New Chicago bridge helping ease congestion that makes city the nation's worst rail choke point

A new railroad overpass in Chicago is helping untangle the worst choke point in the nation's rail network, speeding up passenger service and freight trains hauling everything from crude oil to electronics, officials said Thursday.

About 140 freight and passenger trains previously had to squeeze through the South Side bottleneck each day at a ground-level crossing, causing severe delays and filling nearby neighborhoods with exhaust from idling locomotives. The $140 million Englewood Flyover has untied that knot, carrying dozens of Metra commuter trains over top of another set of tracks used by Amtrak passenger service and Norfolk Southern freight trains.

"This point right here was the largest congestion point for Amtrak traffic in the country," Amtrak board member Tom Carper said at a dedication ceremony Thursday, as trains blazed past unimpeded.

Chicago's rail congestion has threatened the city's once-vaunted reputation as the country's premier rail crossroads. Tracks carved into the ground 150 years ago were not configured to handle the number of trains now moving through the city — about a third of the nation's rail traffic.

A freight train from Los Angeles can make it to Chicago in just 48 hours, only to spend the next 30 hours crawling and stopping to get out the other side.

"That's changing," said U.S. Sen. Dick Durbin, adding that the work is helping Chicago focus again on the competitive advantage that comes simply from being "smack dab in the middle of the country."

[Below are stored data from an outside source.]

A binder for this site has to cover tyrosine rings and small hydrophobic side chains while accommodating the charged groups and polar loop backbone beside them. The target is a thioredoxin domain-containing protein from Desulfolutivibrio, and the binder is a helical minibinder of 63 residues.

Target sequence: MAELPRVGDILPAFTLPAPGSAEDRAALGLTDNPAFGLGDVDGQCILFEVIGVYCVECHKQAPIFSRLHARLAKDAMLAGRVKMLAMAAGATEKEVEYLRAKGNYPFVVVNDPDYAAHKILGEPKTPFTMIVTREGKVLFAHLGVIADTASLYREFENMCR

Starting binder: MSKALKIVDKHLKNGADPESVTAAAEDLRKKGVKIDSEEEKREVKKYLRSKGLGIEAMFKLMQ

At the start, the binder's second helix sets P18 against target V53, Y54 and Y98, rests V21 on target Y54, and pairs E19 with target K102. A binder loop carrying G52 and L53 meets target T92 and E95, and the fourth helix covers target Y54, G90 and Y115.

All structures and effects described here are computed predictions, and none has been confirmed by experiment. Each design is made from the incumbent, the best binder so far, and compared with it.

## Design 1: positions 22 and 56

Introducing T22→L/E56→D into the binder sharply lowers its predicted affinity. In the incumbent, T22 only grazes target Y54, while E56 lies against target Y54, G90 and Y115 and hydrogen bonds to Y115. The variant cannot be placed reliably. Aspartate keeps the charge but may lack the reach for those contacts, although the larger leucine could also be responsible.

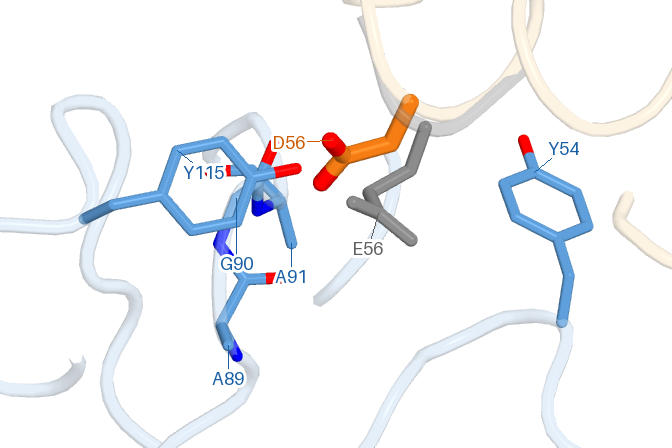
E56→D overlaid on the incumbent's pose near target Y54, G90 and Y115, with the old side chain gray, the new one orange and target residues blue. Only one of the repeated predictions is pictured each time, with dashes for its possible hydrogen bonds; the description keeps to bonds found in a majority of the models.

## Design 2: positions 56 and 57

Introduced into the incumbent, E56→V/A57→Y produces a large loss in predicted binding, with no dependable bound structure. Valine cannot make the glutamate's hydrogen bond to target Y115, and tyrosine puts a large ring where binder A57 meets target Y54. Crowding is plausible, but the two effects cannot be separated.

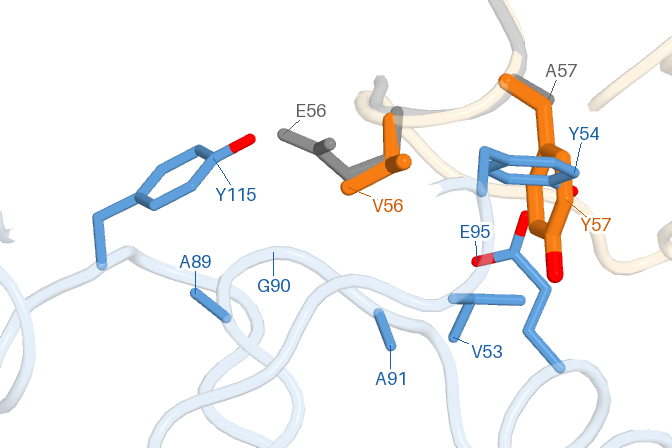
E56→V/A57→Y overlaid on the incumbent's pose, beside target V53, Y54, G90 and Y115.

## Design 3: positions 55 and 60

The overpass in Englewood is one of 70 projects meant to solve that rail congestion problem. Known by the acronym CREATE, the program was announced in 2003. About a third of the projects have been completed, though only half of the overall multibillion-dollar program has been funded.

Before the Englewood project, Norfolk Southern had to stop all traffic through the junction for eight hours every day to allow Metra passenger trains to cross. Time-sensitive intermodal shipments of everything from clothes and food products to furniture and home construction material passes through on the busiest route of the company's 23,000 miles of track.

"What happens here in Chicago basically impacts the rest of our railroad," Norfolk executive Darrell Wilson said.